Gabler merely states that Joseph P. Kennedy was too incapacitated by a stroke to mutter “alibi,” that “many scenes cross from dramatic interpretation to outright character assassination,” and that that Kennedy, whose “first words after the accident are ‘I’m not going to be president’,” is portrayed as “callow, cunning, cowardly and self-interested yet moronic.”

Maybe, but for an essay that promises to explain how Curran and screenwriters Taylor Allen and Andrew Logan have distorted history, Gabler offers few specifics.

He basically concludes that the film is “not factual,” “fake history,” that it “eviscerates” Kennedy “for narrow voyeuristic aims.”

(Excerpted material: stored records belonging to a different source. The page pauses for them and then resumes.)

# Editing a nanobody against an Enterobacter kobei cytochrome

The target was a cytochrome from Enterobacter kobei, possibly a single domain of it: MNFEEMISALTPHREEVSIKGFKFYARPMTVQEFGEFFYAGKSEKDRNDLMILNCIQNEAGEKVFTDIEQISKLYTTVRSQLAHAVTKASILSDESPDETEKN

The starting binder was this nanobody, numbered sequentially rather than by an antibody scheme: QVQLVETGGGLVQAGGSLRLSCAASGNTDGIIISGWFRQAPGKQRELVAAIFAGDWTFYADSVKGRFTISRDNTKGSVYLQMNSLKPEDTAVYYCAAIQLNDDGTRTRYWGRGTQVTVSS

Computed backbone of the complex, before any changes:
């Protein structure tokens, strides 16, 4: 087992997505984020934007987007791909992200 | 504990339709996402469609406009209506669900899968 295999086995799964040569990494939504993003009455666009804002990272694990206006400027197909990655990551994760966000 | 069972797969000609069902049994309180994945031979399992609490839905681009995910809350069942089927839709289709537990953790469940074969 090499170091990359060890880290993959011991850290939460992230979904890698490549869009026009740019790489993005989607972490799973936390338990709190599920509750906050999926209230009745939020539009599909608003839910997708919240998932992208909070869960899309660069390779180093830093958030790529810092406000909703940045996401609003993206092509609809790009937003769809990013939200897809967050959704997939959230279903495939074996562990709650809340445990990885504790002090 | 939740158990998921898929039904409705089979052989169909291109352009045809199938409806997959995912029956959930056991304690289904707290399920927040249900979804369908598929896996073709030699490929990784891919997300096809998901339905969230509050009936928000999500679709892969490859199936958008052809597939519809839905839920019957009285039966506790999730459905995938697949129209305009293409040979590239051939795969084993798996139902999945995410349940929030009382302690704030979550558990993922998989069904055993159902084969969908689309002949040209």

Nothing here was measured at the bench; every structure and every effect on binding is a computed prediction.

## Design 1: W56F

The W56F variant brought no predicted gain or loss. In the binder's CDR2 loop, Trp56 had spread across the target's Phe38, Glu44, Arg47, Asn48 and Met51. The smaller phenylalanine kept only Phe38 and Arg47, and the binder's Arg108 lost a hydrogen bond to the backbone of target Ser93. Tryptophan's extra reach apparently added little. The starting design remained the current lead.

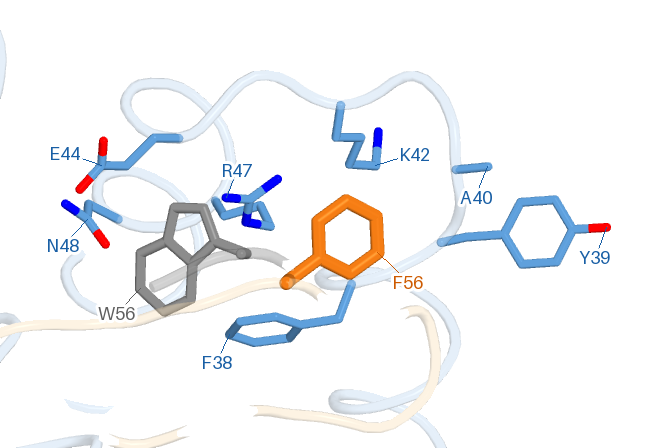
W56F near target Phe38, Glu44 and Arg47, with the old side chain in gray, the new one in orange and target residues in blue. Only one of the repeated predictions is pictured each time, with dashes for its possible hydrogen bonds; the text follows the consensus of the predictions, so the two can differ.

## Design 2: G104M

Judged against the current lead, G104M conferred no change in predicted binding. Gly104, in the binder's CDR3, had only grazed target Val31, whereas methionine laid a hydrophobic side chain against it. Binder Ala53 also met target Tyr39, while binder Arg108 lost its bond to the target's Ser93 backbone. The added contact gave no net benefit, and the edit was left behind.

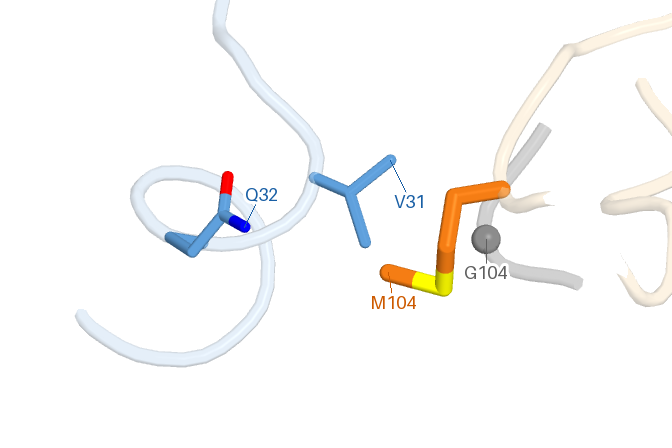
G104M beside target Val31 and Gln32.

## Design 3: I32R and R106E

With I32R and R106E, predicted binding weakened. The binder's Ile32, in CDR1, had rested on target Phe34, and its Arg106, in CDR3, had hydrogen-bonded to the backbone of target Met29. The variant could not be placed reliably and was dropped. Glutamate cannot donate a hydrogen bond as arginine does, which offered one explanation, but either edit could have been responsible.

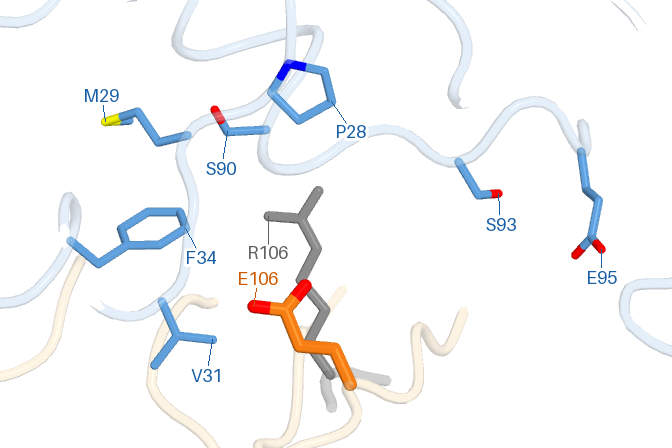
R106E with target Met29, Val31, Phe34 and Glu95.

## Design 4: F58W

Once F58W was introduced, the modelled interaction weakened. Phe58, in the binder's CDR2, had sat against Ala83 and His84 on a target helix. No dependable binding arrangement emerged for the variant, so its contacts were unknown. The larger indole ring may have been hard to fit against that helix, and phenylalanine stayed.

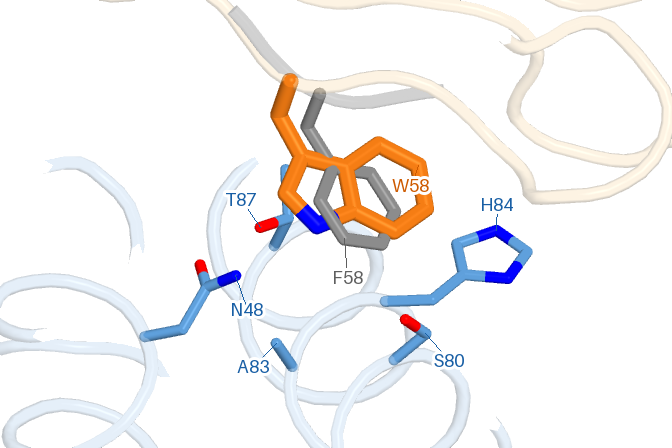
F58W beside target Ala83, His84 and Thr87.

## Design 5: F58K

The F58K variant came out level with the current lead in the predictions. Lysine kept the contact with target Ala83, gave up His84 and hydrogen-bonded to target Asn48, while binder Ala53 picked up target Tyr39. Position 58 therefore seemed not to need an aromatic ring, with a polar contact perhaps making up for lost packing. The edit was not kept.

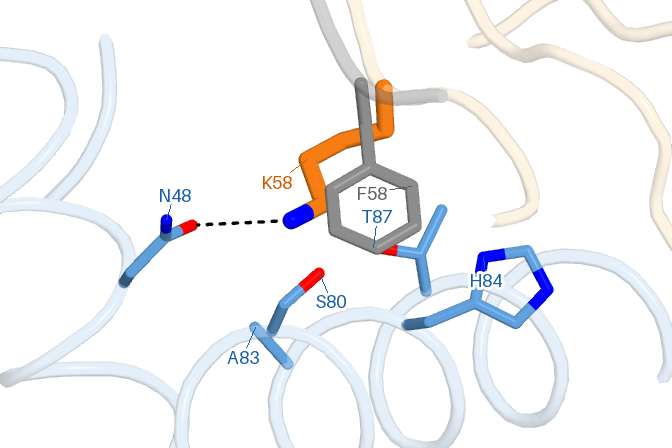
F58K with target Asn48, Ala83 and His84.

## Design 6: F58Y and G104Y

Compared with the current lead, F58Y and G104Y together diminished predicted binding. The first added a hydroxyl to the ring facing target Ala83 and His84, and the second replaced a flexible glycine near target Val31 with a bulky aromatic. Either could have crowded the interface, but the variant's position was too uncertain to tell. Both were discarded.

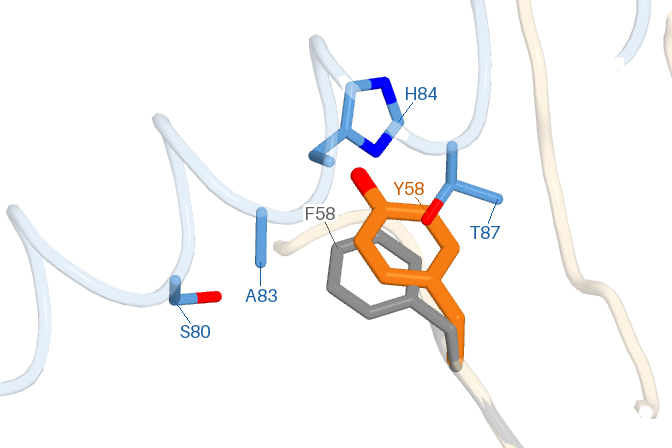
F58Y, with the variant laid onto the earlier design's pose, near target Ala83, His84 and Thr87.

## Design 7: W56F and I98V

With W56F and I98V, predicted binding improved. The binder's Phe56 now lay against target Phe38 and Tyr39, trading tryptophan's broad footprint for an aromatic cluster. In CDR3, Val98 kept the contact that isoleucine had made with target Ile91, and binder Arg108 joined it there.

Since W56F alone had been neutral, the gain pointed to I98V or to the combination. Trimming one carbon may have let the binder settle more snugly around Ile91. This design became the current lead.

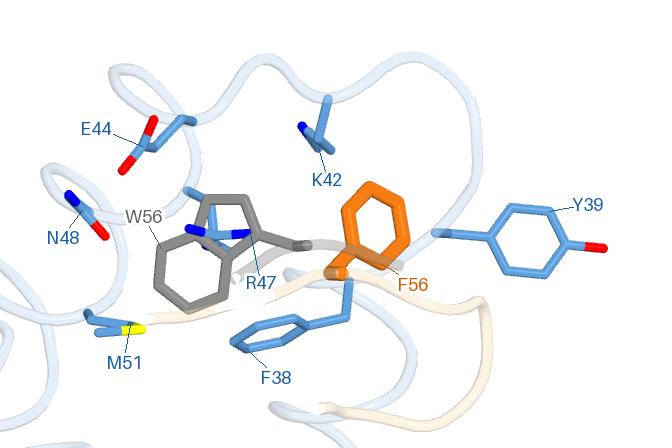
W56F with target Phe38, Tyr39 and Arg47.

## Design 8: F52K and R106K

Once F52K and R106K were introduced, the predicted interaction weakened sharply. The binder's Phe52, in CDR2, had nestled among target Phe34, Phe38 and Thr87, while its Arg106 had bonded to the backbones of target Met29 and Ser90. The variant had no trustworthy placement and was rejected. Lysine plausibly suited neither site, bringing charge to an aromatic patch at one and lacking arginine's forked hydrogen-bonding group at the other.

Gabler excerpt #1: “Let’s set aside the fact that, despite the film’s advertisements claiming to tell the “untold true story” of a “cover up,” the story has been told plenty, and no one but the most lunatic conspiracy theorists see this as anything but a tragic accident in which nothing much was covered up.”

Gabler excerpt #2: “Contrary to the film’s implications, Kennedy immediately and forever after felt deep remorse and responsibility for the accident; it haunted him. By the end of his life, however, the then white-maned senator had managed to transcend celebrity and emotional paralysis and become what he had long aspired to be: an indispensable legislator whose achievements included the 18-year-old vote, the Americans With Disabilities Act and the Children’s Health Insurance Program.

Gabler excerpt #3: “At one point in the film, Ted Sorensen, one of John Kennedy’s closest advisers, tells Mr. Kennedy, ‘History usually has the final word in these things.’ It’s meant to be a comforting thought, to say that the truth will come out in the end. Watching Chappaquiddick, it’s not clear that’s true.”